● **REQUIREMENT**: Could you reproduce the lines below from the one with "The thing to know about these" through the one with "Built into the"? Keep both ends and add nothing.

● **LISTED ENTRIES**:
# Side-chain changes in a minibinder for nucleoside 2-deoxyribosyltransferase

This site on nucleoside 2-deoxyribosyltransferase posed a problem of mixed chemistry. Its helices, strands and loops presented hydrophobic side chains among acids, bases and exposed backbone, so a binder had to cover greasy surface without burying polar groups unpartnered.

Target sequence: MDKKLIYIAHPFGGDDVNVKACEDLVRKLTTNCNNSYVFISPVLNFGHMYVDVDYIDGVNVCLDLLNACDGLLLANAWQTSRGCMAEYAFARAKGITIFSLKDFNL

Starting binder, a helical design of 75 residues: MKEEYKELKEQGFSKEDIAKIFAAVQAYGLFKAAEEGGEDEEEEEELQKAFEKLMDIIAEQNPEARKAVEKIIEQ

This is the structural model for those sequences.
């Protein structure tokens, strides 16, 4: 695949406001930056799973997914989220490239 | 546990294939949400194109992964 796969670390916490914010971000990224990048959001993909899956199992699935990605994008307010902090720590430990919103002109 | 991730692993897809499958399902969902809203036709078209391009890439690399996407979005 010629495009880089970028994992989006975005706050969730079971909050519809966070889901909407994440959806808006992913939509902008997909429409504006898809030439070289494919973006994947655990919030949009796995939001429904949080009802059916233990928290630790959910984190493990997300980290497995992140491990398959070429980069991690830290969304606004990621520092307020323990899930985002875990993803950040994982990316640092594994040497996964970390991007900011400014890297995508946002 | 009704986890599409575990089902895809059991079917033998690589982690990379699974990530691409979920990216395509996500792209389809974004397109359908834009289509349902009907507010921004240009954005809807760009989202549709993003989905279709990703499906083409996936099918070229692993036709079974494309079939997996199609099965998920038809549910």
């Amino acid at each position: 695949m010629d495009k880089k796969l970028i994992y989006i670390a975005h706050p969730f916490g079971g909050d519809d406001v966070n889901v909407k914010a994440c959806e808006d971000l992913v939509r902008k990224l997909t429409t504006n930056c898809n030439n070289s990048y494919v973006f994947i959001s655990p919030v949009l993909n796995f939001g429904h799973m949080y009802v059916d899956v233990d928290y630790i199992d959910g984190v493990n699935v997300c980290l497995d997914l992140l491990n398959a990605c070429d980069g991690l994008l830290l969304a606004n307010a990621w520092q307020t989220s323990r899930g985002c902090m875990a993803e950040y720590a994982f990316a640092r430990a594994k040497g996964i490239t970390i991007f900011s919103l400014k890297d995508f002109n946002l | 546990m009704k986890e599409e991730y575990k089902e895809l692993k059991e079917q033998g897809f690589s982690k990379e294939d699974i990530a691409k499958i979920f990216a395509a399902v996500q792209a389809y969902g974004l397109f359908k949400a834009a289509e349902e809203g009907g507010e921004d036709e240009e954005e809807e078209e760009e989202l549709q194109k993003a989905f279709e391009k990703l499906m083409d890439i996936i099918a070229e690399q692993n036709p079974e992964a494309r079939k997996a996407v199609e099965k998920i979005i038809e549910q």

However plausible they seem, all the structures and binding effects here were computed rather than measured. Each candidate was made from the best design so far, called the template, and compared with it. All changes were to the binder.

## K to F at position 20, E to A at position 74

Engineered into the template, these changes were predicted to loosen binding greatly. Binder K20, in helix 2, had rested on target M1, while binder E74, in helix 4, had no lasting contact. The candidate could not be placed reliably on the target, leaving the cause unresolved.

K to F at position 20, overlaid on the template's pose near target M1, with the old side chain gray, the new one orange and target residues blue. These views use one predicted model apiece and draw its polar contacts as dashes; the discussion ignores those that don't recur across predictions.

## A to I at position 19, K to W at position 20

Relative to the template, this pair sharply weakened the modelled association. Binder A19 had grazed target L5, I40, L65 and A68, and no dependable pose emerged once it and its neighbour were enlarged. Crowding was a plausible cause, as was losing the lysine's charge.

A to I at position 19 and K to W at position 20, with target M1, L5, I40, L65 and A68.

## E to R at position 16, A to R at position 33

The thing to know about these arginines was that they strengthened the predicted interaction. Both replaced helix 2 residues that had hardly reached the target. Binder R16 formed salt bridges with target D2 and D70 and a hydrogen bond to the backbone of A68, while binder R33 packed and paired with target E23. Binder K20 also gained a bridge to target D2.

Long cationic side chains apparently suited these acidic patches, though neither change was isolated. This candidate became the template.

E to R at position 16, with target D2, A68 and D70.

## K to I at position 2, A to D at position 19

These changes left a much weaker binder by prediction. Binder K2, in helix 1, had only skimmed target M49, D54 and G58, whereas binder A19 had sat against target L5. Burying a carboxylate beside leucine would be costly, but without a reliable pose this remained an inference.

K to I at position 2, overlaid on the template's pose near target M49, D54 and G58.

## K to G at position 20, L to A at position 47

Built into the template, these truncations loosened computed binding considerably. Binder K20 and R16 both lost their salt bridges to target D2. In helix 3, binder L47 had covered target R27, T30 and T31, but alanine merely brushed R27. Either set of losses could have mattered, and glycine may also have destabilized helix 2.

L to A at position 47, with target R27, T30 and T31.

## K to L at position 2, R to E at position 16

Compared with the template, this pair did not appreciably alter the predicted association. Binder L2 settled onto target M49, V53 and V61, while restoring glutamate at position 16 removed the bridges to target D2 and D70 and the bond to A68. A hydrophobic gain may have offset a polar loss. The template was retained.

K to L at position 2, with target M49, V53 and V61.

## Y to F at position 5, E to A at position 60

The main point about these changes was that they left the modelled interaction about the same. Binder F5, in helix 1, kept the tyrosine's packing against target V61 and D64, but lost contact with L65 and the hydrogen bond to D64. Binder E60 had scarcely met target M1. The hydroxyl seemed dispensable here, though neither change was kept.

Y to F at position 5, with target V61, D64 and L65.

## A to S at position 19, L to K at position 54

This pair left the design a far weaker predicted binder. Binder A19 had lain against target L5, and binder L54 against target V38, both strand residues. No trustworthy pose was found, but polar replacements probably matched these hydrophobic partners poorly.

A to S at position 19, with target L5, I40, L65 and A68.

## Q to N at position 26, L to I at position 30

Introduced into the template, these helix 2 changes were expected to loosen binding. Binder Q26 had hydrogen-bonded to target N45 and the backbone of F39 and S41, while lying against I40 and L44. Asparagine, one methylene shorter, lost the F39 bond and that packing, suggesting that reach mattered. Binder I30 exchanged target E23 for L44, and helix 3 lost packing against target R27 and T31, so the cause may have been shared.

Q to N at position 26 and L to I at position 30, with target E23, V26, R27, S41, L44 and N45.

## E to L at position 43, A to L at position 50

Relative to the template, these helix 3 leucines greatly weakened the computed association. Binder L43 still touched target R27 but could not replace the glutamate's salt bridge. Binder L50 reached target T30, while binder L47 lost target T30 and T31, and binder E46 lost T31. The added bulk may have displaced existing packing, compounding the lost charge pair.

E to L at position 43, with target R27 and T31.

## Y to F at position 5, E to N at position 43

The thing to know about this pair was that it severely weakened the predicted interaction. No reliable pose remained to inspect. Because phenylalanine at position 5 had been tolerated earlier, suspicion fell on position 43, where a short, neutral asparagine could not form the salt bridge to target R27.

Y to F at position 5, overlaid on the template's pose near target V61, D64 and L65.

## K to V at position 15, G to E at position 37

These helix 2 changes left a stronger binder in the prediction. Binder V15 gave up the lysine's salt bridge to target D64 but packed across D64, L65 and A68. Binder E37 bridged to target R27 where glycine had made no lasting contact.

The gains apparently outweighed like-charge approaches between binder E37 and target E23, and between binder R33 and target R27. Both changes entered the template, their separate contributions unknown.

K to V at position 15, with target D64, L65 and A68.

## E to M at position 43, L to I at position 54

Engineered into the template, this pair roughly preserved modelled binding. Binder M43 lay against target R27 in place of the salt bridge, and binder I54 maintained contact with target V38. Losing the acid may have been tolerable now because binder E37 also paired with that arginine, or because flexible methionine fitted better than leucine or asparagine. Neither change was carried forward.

● **WRITTEN ANSWER**:
The thing to know about these arginines was that they strengthened the predicted interaction. Both replaced helix 2 residues that had hardly reached the target. Binder R16 formed salt bridges with target D2 and D70 and a hydrogen bond to the backbone of A68, while binder R33 packed and paired with target E23. Binder K20 also gained a bridge to target D2.

Long cationic side chains apparently suited these acidic patches, though neither change was isolated. This candidate became the template.

E to R at position 16, with target D2, A68 and D70.

## K to I at position 2, A to D at position 19

These changes left a much weaker binder by prediction. Binder K2, in helix 1, had only skimmed target M49, D54 and G58, whereas binder A19 had sat against target L5. Burying a carboxylate beside leucine would be costly, but without a reliable pose this remained an inference.

K to I at position 2, overlaid on the template's pose near target M49, D54 and G58.

## K to G at position 20, L to A at position 47

Built into the template, these truncations loosened computed binding considerably. Binder K20 and R16 both lost their salt bridges to target D2. In helix 3, binder L47 had covered target R27, T30 and T31, but alanine merely brushed R27. Either set of losses could have mattered, and glycine may also have destabilized helix 2.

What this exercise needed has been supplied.